Description of the task -> The data below holds the lines to copy: everything from the line containing "Introducing D49R greatly" to the line containing "D49R laid onto", both ends included, set down exactly.

Data for this task START

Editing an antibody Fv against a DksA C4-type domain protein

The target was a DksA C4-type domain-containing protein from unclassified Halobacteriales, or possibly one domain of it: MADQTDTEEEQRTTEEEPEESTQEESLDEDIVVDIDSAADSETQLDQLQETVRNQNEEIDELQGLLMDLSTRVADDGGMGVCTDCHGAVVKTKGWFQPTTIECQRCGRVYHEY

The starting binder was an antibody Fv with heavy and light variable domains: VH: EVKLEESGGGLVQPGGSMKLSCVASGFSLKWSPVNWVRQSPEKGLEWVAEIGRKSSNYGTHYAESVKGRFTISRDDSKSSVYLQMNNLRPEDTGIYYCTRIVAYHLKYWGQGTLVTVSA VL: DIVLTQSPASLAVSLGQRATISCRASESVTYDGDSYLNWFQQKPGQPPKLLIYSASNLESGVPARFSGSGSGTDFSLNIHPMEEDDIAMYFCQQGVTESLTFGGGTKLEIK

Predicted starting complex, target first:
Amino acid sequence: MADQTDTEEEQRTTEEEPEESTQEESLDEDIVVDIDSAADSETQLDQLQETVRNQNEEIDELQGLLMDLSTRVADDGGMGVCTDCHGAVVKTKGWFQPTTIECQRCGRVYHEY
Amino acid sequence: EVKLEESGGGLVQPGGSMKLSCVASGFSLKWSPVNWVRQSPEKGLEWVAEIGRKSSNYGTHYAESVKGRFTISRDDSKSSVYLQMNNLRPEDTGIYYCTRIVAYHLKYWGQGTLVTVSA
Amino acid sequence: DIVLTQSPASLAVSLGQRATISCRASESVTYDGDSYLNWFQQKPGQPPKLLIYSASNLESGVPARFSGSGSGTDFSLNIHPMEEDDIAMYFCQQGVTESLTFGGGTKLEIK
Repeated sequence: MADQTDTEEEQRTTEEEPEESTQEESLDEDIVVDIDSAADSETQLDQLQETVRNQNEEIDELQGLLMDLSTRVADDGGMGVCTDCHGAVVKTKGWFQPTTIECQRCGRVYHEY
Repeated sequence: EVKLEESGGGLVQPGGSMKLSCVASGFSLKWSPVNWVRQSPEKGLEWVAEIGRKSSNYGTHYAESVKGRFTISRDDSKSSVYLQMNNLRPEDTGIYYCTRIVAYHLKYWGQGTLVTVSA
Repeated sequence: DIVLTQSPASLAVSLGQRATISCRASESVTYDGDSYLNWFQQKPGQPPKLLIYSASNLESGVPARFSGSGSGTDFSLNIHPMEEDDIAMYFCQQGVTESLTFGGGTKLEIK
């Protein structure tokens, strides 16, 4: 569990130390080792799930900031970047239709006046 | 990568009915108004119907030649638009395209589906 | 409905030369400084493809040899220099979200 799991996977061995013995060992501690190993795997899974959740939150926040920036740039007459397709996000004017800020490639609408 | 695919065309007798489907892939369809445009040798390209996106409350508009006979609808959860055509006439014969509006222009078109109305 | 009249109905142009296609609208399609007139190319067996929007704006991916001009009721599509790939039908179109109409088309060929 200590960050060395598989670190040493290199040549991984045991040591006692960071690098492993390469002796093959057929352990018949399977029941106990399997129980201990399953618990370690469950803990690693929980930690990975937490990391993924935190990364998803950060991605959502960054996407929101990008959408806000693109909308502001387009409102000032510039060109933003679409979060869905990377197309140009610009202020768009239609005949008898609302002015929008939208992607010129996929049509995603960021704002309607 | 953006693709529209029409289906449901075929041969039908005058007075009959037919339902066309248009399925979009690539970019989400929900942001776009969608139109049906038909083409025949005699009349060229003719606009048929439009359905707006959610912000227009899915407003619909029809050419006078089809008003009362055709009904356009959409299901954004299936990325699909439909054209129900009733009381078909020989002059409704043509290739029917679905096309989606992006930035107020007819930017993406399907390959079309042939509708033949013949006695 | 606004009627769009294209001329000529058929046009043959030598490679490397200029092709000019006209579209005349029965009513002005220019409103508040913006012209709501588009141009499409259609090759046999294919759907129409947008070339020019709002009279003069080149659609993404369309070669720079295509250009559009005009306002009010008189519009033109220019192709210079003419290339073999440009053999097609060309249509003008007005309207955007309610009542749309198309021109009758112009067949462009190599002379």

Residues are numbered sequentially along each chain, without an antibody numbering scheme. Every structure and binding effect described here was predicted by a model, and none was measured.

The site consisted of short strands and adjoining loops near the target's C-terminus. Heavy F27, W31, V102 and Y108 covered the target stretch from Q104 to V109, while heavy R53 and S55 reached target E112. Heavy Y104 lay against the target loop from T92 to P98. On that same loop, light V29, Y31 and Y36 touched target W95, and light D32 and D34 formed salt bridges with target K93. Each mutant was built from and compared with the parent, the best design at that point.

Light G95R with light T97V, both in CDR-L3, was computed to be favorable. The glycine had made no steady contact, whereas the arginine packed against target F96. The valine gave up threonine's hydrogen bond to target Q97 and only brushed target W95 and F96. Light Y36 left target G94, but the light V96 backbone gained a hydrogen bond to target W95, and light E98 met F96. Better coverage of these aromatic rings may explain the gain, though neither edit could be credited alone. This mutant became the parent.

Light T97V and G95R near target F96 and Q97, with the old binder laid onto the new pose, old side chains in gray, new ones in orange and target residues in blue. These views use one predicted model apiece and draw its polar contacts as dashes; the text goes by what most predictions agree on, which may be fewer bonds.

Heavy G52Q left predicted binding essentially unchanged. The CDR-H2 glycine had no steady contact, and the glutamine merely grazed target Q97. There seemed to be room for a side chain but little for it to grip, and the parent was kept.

Data for this task END
Data for this task START

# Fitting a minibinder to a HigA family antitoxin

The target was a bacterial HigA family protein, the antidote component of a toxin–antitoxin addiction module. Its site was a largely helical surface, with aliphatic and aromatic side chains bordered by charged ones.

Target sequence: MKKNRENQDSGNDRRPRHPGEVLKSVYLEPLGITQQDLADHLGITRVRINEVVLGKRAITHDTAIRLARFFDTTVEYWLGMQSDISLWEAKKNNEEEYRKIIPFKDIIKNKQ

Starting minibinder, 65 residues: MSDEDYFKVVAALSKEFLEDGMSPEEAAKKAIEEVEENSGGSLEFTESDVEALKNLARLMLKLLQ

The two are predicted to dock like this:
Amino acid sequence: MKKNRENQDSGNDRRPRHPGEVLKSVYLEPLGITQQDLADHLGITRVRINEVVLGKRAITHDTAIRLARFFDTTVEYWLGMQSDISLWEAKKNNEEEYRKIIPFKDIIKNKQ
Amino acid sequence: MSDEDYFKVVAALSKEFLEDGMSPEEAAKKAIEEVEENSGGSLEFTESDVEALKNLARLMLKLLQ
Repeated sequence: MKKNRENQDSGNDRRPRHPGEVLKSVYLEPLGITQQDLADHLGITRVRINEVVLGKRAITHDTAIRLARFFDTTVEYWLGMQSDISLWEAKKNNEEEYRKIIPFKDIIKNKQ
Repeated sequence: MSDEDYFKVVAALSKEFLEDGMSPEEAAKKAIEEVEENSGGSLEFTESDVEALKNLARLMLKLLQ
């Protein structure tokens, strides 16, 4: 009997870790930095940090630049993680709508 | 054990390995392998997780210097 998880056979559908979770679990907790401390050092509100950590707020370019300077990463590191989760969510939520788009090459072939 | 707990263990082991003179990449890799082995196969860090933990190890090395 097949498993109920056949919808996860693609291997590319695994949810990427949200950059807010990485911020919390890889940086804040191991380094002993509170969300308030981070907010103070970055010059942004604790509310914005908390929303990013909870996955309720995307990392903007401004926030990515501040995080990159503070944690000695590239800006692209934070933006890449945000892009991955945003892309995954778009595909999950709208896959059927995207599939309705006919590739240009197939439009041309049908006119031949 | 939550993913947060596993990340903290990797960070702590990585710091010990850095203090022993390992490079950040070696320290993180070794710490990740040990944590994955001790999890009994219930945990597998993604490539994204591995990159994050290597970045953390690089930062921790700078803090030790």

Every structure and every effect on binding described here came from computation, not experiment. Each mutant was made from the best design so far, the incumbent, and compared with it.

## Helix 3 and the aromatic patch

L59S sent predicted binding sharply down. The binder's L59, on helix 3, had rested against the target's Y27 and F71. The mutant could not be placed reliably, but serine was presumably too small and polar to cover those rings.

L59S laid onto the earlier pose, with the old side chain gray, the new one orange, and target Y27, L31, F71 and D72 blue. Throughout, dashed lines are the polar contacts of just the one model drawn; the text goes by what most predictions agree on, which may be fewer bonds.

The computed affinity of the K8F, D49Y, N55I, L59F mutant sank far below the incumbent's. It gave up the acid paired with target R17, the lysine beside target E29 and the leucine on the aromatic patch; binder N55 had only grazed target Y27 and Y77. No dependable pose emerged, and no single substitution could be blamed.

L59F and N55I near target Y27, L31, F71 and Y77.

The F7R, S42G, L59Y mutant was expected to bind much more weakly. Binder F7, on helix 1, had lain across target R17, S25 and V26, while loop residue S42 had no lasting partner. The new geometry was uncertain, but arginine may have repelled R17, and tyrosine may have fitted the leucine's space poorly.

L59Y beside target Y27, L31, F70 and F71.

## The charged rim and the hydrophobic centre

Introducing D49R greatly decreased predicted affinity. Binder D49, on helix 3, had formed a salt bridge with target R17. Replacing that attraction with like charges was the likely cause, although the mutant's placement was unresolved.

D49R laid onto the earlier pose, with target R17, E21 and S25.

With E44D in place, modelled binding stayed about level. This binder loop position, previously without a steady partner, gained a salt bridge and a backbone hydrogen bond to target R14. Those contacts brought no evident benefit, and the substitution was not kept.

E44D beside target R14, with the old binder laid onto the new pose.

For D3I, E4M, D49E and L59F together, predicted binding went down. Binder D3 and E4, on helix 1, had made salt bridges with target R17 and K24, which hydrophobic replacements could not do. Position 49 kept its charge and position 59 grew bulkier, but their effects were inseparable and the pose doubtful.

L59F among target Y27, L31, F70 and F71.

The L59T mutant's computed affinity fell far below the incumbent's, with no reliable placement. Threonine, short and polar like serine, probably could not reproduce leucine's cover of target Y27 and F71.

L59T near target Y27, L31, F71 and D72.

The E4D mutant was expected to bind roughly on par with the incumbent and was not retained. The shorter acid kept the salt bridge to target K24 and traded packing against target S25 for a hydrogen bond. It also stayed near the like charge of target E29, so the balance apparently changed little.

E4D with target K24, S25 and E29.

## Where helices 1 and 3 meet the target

Data for this task END
Data for this task START

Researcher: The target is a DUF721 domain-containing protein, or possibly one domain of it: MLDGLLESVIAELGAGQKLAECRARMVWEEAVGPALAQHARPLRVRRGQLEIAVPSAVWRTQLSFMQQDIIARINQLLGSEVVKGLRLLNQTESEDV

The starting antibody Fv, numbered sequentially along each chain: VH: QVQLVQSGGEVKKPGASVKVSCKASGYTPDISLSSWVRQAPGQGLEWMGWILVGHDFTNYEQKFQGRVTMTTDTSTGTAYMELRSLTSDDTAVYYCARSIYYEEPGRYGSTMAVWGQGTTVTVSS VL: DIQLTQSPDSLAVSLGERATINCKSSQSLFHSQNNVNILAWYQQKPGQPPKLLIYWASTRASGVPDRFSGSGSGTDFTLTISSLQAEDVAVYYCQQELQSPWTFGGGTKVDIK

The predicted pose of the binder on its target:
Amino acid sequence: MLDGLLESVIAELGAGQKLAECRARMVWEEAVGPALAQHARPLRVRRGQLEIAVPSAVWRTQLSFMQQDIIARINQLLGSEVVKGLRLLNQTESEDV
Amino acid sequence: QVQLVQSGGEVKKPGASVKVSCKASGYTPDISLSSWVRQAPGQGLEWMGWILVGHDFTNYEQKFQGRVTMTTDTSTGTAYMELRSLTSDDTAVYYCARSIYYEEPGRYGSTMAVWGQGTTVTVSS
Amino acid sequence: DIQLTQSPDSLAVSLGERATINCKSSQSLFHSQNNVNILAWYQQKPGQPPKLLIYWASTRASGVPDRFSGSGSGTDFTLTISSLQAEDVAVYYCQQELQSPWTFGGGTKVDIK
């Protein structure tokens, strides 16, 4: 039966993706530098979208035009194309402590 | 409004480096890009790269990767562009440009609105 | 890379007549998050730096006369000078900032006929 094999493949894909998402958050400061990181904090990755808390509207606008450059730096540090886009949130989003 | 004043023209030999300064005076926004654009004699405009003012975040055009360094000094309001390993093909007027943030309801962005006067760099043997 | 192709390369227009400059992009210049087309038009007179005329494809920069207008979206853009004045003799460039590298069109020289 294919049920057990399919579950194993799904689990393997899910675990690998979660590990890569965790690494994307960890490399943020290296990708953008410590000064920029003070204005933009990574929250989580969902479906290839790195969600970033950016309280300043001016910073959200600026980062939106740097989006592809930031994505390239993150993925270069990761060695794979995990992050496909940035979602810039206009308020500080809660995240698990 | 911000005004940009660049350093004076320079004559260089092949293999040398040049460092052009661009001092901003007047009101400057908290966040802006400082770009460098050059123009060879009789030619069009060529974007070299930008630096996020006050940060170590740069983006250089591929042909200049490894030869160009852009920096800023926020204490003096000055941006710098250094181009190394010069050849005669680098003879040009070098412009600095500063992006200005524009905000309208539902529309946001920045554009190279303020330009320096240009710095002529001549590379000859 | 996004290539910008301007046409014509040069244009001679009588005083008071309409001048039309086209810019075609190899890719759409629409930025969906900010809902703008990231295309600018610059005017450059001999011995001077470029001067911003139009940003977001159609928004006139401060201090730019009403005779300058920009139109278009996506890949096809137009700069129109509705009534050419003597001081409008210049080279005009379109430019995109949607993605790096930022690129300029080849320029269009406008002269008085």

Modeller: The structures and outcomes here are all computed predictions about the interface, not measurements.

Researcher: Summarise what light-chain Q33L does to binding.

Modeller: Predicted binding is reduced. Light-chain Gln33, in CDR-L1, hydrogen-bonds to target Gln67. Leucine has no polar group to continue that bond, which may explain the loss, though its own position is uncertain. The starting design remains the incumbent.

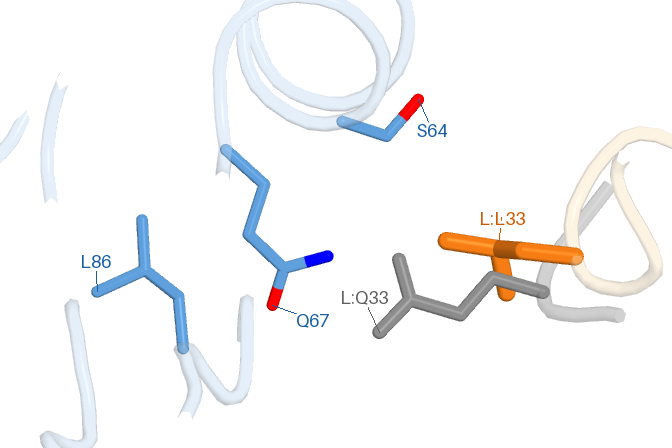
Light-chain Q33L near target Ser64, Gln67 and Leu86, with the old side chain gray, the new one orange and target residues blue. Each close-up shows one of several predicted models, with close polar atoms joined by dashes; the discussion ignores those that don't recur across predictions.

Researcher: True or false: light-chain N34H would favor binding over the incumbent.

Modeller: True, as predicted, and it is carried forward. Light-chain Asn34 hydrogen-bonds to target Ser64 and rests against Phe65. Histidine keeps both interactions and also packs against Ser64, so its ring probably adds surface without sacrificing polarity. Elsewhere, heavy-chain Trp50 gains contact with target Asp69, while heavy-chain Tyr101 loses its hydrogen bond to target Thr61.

Data for this task END

Completed task ->
Introducing D49R greatly decreased predicted affinity. Binder D49, on helix 3, had formed a salt bridge with target R17. Replacing that attraction with like charges was the likely cause, although the mutant's placement was unresolved.

D49R laid onto the earlier pose, with target R17, E21 and S25.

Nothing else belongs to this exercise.